▸ **Requirement**
Retype all of the data word for word, without pictures.
Material shown section start
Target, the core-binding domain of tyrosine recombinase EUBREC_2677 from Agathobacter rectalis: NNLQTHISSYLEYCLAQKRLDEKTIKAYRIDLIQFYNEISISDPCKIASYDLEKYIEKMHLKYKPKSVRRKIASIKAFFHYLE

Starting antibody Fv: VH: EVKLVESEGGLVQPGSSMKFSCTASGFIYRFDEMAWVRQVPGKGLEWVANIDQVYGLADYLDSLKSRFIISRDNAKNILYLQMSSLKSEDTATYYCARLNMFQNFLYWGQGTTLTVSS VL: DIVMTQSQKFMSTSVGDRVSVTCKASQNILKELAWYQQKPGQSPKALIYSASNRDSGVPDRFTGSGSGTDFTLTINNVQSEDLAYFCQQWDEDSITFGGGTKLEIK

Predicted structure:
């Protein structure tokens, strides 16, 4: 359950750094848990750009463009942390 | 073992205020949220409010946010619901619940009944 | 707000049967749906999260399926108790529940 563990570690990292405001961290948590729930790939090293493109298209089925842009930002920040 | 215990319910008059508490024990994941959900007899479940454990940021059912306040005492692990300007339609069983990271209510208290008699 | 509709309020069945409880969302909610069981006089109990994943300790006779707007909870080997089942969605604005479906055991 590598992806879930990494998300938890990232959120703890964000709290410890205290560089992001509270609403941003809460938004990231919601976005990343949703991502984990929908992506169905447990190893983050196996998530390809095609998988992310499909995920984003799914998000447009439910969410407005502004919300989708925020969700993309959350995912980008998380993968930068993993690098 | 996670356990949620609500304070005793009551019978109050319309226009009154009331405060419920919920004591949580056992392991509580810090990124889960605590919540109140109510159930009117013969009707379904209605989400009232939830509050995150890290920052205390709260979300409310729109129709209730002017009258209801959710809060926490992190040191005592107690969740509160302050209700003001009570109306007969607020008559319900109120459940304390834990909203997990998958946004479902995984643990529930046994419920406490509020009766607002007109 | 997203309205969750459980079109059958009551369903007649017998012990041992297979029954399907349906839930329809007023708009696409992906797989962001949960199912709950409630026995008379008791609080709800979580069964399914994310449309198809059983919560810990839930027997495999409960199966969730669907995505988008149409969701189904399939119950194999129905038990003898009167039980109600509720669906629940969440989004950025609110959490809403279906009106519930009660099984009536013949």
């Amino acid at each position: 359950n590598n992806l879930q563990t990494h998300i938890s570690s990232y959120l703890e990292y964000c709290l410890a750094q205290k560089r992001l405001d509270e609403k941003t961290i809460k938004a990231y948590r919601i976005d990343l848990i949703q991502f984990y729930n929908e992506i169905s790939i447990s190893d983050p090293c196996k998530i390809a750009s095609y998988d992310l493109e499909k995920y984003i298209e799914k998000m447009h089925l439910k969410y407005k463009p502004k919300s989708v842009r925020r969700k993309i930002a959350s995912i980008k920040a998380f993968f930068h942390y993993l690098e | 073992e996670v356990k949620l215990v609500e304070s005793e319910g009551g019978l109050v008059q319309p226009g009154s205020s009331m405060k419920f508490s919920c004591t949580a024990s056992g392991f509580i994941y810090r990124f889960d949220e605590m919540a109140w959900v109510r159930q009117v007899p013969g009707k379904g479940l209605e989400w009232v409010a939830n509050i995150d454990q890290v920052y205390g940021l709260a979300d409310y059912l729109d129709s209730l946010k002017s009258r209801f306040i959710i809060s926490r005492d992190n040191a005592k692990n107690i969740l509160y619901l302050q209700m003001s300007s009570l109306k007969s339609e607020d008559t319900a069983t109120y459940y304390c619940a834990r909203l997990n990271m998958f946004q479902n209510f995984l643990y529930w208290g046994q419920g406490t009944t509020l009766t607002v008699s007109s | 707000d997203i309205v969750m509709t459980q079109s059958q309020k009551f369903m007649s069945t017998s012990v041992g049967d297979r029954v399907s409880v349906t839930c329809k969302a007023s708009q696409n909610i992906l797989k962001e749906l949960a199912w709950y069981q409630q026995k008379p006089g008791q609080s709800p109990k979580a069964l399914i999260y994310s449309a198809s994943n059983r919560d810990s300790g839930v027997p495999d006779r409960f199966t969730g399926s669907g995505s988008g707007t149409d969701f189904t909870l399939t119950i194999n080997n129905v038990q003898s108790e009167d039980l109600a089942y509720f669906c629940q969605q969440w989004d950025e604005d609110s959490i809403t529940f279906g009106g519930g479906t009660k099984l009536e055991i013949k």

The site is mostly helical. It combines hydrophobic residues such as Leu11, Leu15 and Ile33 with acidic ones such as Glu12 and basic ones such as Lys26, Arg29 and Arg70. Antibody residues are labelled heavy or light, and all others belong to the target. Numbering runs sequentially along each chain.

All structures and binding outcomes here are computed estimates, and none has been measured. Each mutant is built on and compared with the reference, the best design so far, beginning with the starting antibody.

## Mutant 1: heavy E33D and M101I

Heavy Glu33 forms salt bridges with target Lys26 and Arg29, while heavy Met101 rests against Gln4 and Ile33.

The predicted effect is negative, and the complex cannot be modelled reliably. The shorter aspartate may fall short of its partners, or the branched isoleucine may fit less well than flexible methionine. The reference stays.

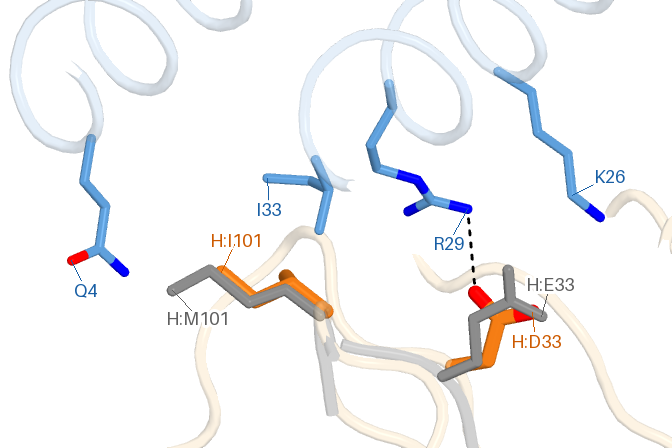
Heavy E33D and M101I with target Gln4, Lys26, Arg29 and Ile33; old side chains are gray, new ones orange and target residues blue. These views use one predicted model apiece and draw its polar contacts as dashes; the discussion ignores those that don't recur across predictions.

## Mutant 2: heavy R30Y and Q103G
Material shown section end
▸ **Output for this exercise**
Target, the core-binding domain of tyrosine recombinase EUBREC_2677 from Agathobacter rectalis: NNLQTHISSYLEYCLAQKRLDEKTIKAYRIDLIQFYNEISISDPCKIASYDLEKYIEKMHLKYKPKSVRRKIASIKAFFHYLE

Starting antibody Fv: VH: EVKLVESEGGLVQPGSSMKFSCTASGFIYRFDEMAWVRQVPGKGLEWVANIDQVYGLADYLDSLKSRFIISRDNAKNILYLQMSSLKSEDTATYYCARLNMFQNFLYWGQGTTLTVSS VL: DIVMTQSQKFMSTSVGDRVSVTCKASQNILKELAWYQQKPGQSPKALIYSASNRDSGVPDRFTGSGSGTDFTLTINNVQSEDLAYFCQQWDEDSITFGGGTKLEIK

Predicted structure:
């Protein structure tokens, strides 16, 4: 359950750094848990750009463009942390 | 073992205020949220409010946010619901619940009944 | 707000049967749906999260399926108790529940 563990570690990292405001961290948590729930790939090293493109298209089925842009930002920040 | 215990319910008059508490024990994941959900007899479940454990940021059912306040005492692990300007339609069983990271209510208290008699 | 509709309020069945409880969302909610069981006089109990994943300790006779707007909870080997089942969605604005479906055991 590598992806879930990494998300938890990232959120703890964000709290410890205290560089992001509270609403941003809460938004990231919601976005990343949703991502984990929908992506169905447990190893983050196996998530390809095609998988992310499909995920984003799914998000447009439910969410407005502004919300989708925020969700993309959350995912980008998380993968930068993993690098 | 996670356990949620609500304070005793009551019978109050319309226009009154009331405060419920919920004591949580056992392991509580810090990124889960605590919540109140109510159930009117013969009707379904209605989400009232939830509050995150890290920052205390709260979300409310729109129709209730002017009258209801959710809060926490992190040191005592107690969740509160302050209700003001009570109306007969607020008559319900109120459940304390834990909203997990998958946004479902995984643990529930046994419920406490509020009766607002007109 | 997203309205969750459980079109059958009551369903007649017998012990041992297979029954399907349906839930329809007023708009696409992906797989962001949960199912709950409630026995008379008791609080709800979580069964399914994310449309198809059983919560810990839930027997495999409960199966969730669907995505988008149409969701189904399939119950194999129905038990003898009167039980109600509720669906629940969440989004950025609110959490809403279906009106519930009660099984009536013949």
């Amino acid at each position: 359950n590598n992806l879930q563990t990494h998300i938890s570690s990232y959120l703890e990292y964000c709290l410890a750094q205290k560089r992001l405001d509270e609403k941003t961290i809460k938004a990231y948590r919601i976005d990343l848990i949703q991502f984990y729930n929908e992506i169905s790939i447990s190893d983050p090293c196996k998530i390809a750009s095609y998988d992310l493109e499909k995920y984003i298209e799914k998000m447009h089925l439910k969410y407005k463009p502004k919300s989708v842009r925020r969700k993309i930002a959350s995912i980008k920040a998380f993968f930068h942390y993993l690098e | 073992e996670v356990k949620l215990v609500e304070s005793e319910g009551g019978l109050v008059q319309p226009g009154s205020s009331m405060k419920f508490s919920c004591t949580a024990s056992g392991f509580i994941y810090r990124f889960d949220e605590m919540a109140w959900v109510r159930q009117v007899p013969g009707k379904g479940l209605e989400w009232v409010a939830n509050i995150d454990q890290v920052y205390g940021l709260a979300d409310y059912l729109d129709s209730l946010k002017s009258r209801f306040i959710i809060s926490r005492d992190n040191a005592k692990n107690i969740l509160y619901l302050q209700m003001s300007s009570l109306k007969s339609e607020d008559t319900a069983t109120y459940y304390c619940a834990r909203l997990n990271m998958f946004q479902n209510f995984l643990y529930w208290g046994q419920g406490t009944t509020l009766t607002v008699s007109s | 707000d997203i309205v969750m509709t459980q079109s059958q309020k009551f369903m007649s069945t017998s012990v041992g049967d297979r029954v399907s409880v349906t839930c329809k969302a007023s708009q696409n909610i992906l797989k962001e749906l949960a199912w709950y069981q409630q026995k008379p006089g008791q609080s709800p109990k979580a069964l399914i999260y994310s449309a198809s994943n059983r919560d810990s300790g839930v027997p495999d006779r409960f199966t969730g399926s669907g995505s988008g707007t149409d969701f189904t909870l399939t119950i194999n080997n129905v038990q003898s108790e009167d039980l109600a089942y509720f669906c629940q969605q969440w989004d950025e604005d609110s959490i809403t529940f279906g009106g519930g479906t009660k099984l009536e055991i013949k």

The site is mostly helical. It combines hydrophobic residues such as Leu11, Leu15 and Ile33 with acidic ones such as Glu12 and basic ones such as Lys26, Arg29 and Arg70. Antibody residues are labelled heavy or light, and all others belong to the target. Numbering runs sequentially along each chain.

All structures and binding outcomes here are computed estimates, and none has been measured. Each mutant is built on and compared with the reference, the best design so far, beginning with the starting antibody.

## Mutant 1: heavy E33D and M101I

Heavy Glu33 forms salt bridges with target Lys26 and Arg29, while heavy Met101 rests against Gln4 and Ile33.

The predicted effect is negative, and the complex cannot be modelled reliably. The shorter aspartate may fall short of its partners, or the branched isoleucine may fit less well than flexible methionine. The reference stays.

Heavy E33D and M101I with target Gln4, Lys26, Arg29 and Ile33; old side chains are gray, new ones orange and target residues blue. These views use one predicted model apiece and draw its polar contacts as dashes; the discussion ignores those that don't recur across predictions.

## Mutant 2: heavy R30Y and Q103G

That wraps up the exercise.